Bu durumda; ilgili kamu kurum ve kuruluşlara, basım yayım faaliyetleri ile ilgili muhtelif kanunlarda ayrıntılı olarak düzenlenmiş olan görevlerini yerine getirirken gereken hassasiyetin gösterilmesini ve titiz davranılması hususunu hatırlatan dava konusu işlemin, mevzuat hükümlerinin tekrarı niteliğinde olduğu, yeni bir kural öngörmediği ve hukuk aleminde herhangi bir değişiklik yaratan, üçüncü şahısların hak ve menfaatlerini ihlal eden, idari davaya konu olabilecek kesin ve icrai bir niteliği bulunmadığı açık olduğundan davanın incelenmeksizin reddine karar verilmesi gerektiği sonucuna varılmaktadır.
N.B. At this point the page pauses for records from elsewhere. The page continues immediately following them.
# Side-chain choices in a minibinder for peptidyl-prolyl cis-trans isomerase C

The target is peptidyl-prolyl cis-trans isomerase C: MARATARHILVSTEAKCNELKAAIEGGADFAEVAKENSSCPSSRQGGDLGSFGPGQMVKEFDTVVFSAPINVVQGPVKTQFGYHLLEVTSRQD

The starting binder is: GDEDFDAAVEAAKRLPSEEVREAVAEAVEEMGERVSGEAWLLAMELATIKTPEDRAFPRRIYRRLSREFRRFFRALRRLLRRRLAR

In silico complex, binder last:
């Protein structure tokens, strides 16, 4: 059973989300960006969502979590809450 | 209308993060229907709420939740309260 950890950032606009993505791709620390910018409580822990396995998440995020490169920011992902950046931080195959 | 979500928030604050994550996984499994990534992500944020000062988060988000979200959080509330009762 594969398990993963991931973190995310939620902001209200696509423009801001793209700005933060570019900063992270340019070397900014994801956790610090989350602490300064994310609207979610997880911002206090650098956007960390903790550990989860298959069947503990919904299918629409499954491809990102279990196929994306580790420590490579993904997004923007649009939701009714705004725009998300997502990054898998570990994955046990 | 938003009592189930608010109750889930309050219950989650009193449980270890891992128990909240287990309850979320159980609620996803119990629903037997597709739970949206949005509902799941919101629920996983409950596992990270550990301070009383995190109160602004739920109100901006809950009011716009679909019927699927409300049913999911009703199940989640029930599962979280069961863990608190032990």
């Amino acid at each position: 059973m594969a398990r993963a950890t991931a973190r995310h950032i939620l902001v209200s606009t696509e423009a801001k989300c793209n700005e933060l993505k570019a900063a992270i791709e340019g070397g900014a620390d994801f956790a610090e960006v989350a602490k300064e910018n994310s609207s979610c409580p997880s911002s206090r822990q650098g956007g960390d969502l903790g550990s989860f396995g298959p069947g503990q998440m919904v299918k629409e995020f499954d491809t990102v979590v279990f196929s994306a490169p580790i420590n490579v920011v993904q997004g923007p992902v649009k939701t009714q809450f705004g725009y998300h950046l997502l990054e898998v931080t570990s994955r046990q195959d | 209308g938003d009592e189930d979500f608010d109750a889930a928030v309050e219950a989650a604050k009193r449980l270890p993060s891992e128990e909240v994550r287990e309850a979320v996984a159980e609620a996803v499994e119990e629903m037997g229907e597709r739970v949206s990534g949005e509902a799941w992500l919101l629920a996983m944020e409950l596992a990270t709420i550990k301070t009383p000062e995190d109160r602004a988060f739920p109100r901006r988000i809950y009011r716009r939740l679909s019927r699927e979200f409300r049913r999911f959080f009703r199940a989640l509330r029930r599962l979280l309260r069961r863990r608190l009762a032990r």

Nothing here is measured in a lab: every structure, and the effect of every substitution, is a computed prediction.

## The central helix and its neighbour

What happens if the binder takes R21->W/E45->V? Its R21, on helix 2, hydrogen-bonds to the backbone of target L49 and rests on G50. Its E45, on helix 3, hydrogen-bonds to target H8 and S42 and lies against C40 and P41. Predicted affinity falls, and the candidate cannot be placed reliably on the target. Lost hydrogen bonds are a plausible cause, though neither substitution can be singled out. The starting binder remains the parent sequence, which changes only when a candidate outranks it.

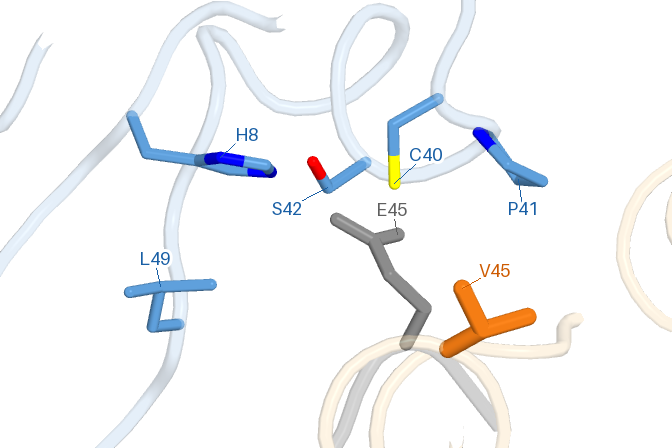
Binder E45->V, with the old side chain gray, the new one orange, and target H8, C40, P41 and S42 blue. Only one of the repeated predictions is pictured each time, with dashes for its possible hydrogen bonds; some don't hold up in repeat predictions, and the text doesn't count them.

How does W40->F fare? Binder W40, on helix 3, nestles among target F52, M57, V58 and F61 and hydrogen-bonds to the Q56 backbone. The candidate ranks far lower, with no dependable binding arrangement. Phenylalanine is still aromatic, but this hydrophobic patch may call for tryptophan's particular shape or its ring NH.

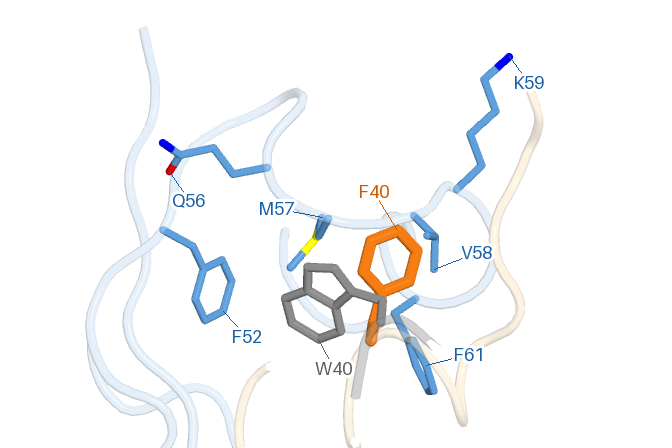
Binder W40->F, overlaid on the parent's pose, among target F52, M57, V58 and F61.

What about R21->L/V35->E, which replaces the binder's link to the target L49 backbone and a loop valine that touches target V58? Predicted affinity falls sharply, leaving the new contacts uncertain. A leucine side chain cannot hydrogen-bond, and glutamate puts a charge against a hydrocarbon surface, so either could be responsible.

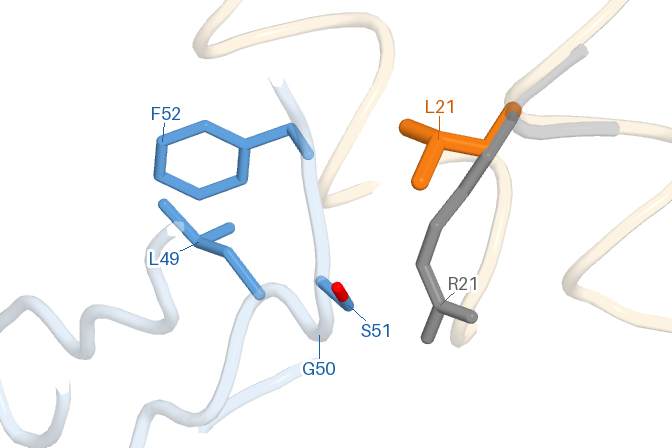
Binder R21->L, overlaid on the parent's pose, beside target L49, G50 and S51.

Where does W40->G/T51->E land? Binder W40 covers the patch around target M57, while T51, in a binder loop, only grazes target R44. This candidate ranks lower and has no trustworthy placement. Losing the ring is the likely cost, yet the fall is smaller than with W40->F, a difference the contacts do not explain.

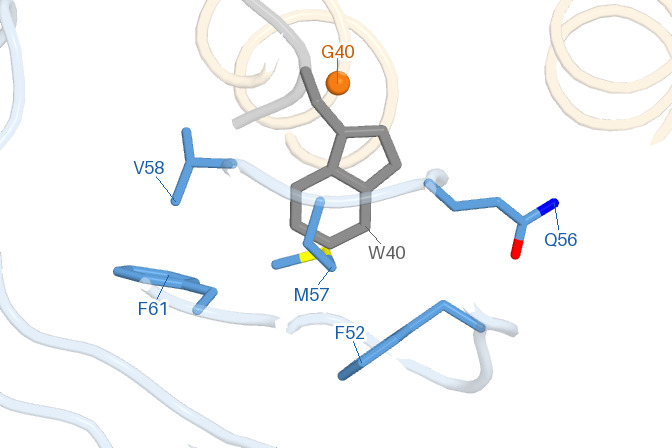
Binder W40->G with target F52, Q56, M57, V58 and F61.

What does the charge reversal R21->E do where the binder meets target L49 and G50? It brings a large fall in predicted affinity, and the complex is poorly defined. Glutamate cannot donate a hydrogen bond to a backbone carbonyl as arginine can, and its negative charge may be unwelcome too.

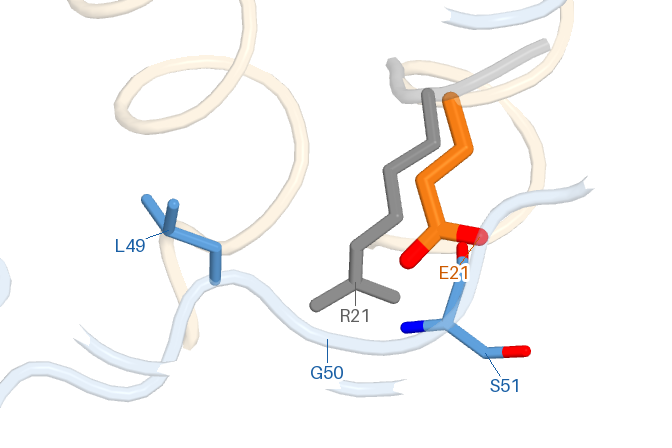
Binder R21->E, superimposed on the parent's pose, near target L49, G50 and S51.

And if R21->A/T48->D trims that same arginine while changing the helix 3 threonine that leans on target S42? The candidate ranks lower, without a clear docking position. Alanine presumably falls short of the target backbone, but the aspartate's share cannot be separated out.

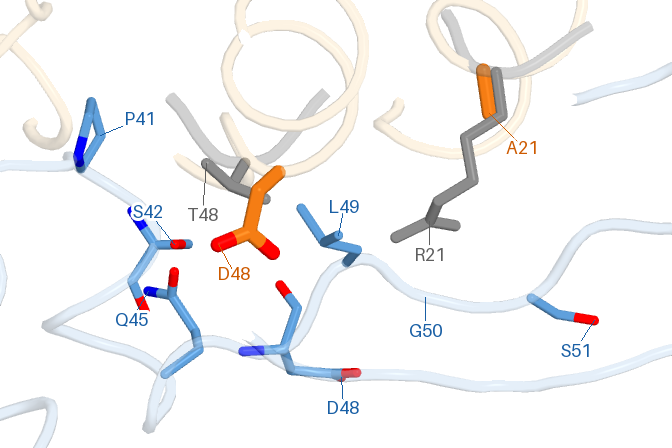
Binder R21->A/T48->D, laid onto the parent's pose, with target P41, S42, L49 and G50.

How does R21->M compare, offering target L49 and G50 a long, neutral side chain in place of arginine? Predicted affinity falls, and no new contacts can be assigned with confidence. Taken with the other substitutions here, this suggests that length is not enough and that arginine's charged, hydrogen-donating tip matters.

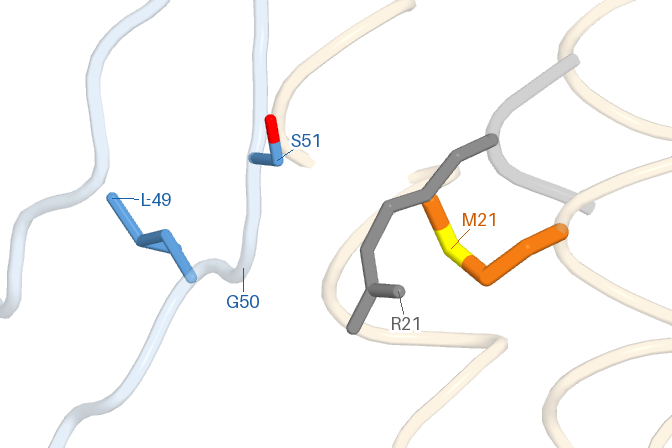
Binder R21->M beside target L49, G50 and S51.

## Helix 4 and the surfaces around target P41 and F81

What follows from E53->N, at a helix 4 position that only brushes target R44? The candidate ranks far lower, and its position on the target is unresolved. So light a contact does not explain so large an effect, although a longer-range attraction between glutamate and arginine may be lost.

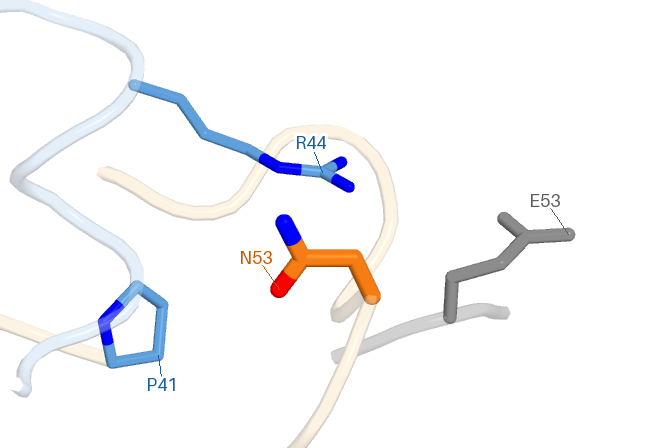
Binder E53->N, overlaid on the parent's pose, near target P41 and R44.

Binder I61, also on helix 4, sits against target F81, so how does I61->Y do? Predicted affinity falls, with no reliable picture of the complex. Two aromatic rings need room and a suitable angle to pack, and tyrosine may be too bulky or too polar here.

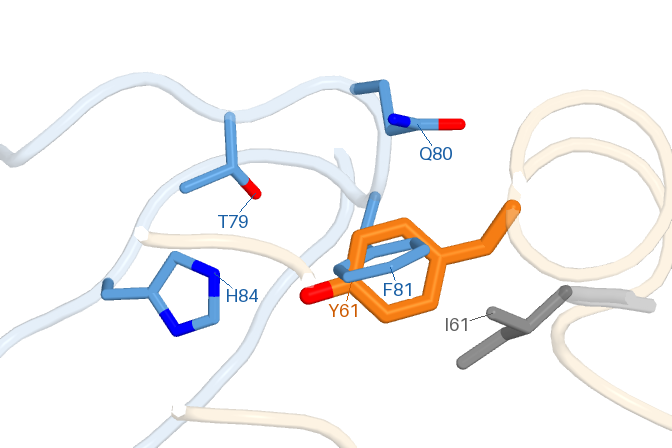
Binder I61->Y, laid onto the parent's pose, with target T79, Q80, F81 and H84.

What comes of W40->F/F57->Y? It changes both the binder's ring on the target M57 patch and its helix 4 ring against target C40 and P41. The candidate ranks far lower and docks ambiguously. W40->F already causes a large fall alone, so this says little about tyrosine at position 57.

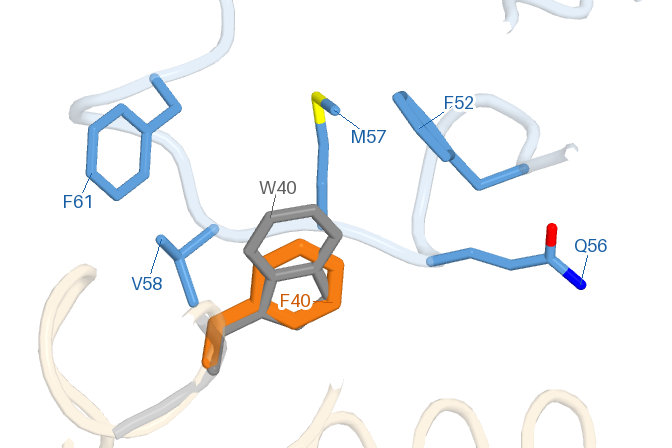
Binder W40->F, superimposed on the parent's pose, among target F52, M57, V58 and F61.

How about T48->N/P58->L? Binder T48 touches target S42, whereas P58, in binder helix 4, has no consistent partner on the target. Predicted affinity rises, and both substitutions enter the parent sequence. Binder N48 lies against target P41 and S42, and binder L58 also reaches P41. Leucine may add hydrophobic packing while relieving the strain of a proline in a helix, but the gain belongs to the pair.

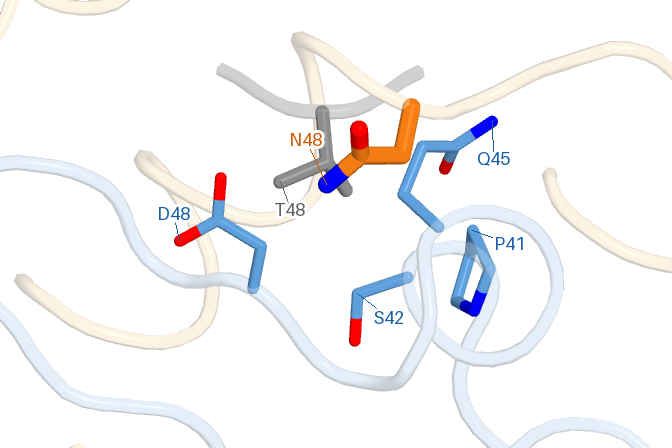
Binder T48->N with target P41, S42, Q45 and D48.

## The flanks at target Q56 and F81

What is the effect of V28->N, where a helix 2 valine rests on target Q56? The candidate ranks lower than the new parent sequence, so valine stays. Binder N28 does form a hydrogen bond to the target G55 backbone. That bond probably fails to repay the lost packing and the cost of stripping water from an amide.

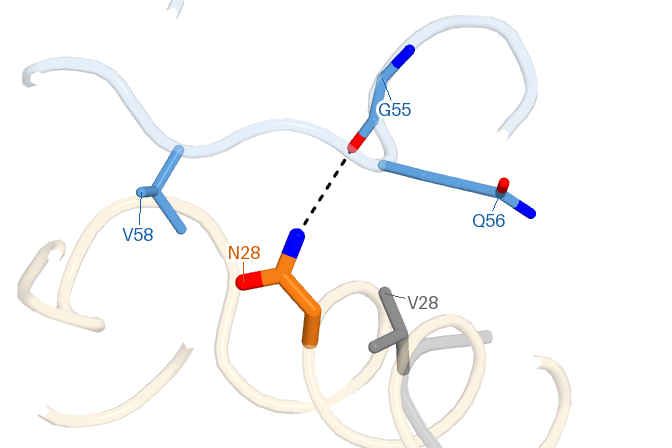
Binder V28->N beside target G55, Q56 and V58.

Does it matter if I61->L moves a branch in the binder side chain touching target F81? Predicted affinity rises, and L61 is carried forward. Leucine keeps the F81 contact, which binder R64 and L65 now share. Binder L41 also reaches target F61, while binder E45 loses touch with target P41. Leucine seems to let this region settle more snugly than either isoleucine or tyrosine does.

Bu durumda, davanın usulden reddi yolundaki Daire kararında sonucu itibarıyla hukuka aykırılık bulunmamaktadır.

KARAR SONUCU:
Açıklanan nedenlerle;
1. Davacıların temyiz istemlerinin reddine,
2.Davanın usulden reddine ilişkin Danıştay Onuncu Dairesinin temyize konu 20/06/2022 tarih ve E:2022/1291, K:2022/3324 sayılı kararının, yukarıda belirtilen gerekçeyle ONANMASINA,
3.Kullanılmayan …- TL yürütmeyi durdurma harcının istemi hâlinde davacıya iadesine,
4.Kesin olarak, 26/04/2023 tarihinde oybirliği ile karar verildi.